Я сунул квиток и ручку в карман, развязал веревочку и бережно вынул из бумаги букет, семь гвоздик. И на этот раз тоже без карточки с запиской, без привета от кого-либо. С мокрой шелковой бумаги, какой были обернуты стебли, капала вода. Я не знал, что делать. Всю бумагу я побросал на пол.
В конце концов я спросил:
— Мне что, поставить их в вазу?
Она взглянула на меня поверх свечи:
— Тебе что больше нравится — тюльпаны или гвоздики?
— Тюльпаны, — сказал я и тотчас же пожалел об этих словах, а потому торопливо добавил: — Но гвоздики тоже красивые.
— Не можешь выбрать?
— Могу.
— Так что тебе больше нравится? Тюльпаны или гвоздики?
— Розы, — ответил я.
Аврора Штерн опять рассмеялась:
— Тебя толком не поймешь.
— А вам какие цветы нравятся больше всего?

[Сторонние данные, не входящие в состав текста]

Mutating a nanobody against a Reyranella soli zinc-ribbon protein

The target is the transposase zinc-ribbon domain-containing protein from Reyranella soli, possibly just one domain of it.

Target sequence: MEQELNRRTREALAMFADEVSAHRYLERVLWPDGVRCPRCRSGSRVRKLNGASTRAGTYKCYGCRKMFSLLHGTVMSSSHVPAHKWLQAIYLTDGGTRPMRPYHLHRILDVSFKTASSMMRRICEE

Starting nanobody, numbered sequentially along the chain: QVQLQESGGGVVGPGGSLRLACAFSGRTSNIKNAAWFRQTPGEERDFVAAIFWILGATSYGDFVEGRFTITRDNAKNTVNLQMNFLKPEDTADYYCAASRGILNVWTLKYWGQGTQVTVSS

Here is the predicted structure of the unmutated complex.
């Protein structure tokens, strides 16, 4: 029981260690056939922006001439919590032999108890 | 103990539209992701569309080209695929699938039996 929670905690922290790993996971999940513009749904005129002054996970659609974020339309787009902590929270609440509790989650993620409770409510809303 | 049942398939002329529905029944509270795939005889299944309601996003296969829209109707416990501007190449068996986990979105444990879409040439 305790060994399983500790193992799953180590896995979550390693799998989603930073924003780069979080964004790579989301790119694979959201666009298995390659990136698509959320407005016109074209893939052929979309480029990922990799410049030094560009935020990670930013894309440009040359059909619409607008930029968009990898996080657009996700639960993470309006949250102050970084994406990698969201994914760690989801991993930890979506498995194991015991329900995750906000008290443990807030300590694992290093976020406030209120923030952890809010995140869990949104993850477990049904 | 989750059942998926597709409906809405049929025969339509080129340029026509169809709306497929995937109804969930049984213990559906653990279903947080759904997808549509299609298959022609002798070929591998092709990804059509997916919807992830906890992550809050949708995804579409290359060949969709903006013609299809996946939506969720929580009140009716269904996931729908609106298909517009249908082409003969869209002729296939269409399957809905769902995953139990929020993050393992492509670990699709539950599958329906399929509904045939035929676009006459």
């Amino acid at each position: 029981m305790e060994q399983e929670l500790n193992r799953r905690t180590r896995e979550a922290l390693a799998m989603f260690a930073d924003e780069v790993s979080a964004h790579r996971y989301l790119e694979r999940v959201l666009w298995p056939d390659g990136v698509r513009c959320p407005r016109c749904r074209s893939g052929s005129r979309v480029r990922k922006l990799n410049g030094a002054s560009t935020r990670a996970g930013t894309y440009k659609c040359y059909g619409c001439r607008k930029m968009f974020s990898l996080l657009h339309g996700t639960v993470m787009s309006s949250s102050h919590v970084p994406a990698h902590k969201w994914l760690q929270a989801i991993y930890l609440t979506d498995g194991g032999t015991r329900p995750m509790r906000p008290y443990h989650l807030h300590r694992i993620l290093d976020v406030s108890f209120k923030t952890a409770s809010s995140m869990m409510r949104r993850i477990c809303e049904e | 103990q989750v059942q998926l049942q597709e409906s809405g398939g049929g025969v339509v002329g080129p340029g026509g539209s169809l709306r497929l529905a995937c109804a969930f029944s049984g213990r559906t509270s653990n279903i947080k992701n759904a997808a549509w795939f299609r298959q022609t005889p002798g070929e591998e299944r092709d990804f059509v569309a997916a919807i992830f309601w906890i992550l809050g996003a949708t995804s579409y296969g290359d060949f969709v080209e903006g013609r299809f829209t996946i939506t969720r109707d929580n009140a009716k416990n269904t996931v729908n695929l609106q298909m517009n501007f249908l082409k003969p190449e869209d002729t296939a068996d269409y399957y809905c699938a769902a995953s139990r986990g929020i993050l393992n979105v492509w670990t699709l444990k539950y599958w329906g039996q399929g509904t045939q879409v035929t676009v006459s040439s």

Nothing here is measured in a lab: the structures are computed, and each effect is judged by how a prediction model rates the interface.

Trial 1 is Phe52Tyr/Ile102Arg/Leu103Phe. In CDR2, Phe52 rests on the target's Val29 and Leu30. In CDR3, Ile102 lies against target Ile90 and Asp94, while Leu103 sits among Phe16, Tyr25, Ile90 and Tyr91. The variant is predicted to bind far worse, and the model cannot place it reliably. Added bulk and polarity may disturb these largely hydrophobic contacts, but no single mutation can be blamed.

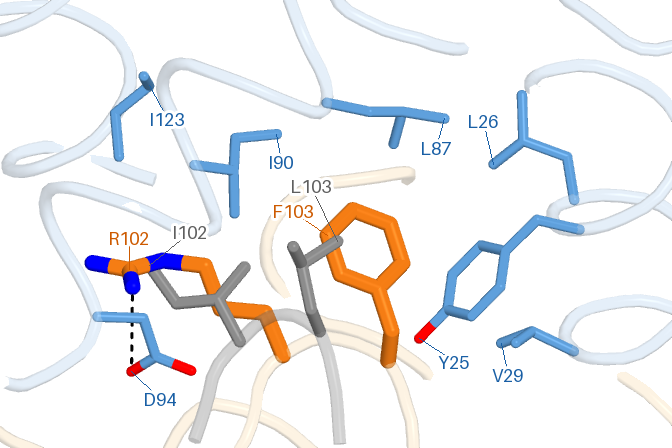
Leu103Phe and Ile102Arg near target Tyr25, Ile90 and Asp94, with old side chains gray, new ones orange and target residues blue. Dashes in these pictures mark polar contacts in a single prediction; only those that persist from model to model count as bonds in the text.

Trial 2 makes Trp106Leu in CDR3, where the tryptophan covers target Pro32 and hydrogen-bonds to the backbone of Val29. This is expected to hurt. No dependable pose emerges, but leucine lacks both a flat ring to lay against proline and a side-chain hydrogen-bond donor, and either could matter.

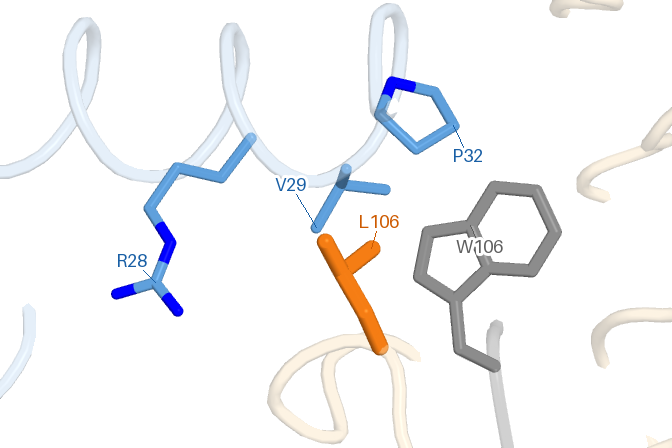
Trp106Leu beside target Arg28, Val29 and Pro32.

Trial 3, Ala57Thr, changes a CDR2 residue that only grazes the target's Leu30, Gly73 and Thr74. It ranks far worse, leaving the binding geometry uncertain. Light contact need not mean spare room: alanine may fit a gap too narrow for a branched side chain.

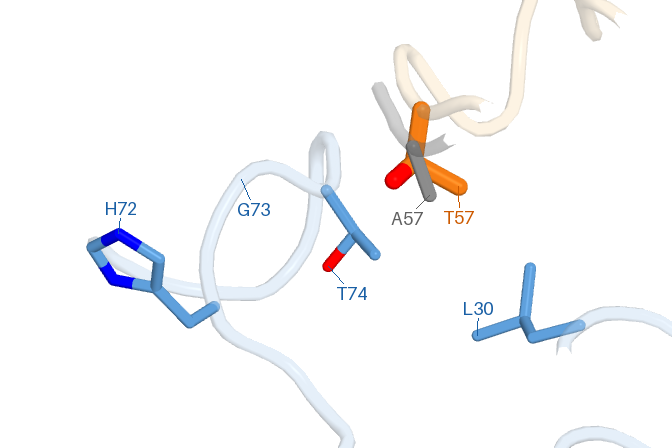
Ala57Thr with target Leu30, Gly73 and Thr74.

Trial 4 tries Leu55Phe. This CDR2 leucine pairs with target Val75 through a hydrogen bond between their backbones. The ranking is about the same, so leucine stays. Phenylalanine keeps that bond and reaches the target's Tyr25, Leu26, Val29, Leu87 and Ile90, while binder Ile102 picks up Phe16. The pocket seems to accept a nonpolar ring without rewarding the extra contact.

Она удивленно посмотрела на меня. Я и сам был озадачен ничуть не меньше.
— Лотосы, — сказала она.
— Лотосы?
— Я люблю все цветы, какие получаю. Ну, неси их сюда.
Я не двинулся с места. Она подняла свечку, тень резко отступила от ее коротких волос, и я отчетливо увидел лицо, глаза, казавшиеся слишком большими, вероятно, оттого, что она привыкла сидеть в потемках, рот, похожий на небрежную красную черту, и белую кожу, или грим, доходящую до жемчужной нити, где начиналось черное платье.
— Идешь?
— Мне разуться?
— Не надо.
Я прошел в комнату и отдал ей цветы. А она бросила их в кресло, словно они ее больше не интересовали, словно были ей безразличны. Зря я сказал, что больше люблю розы. Ведь это неправда. Разносчик цветов должен говорить как можно меньше, только самое необходимое для правильной передачи цветов. Тюльпан, который я принес в прошлый раз, по-прежнему стоял в вазе, сухой, красный прах, мумия.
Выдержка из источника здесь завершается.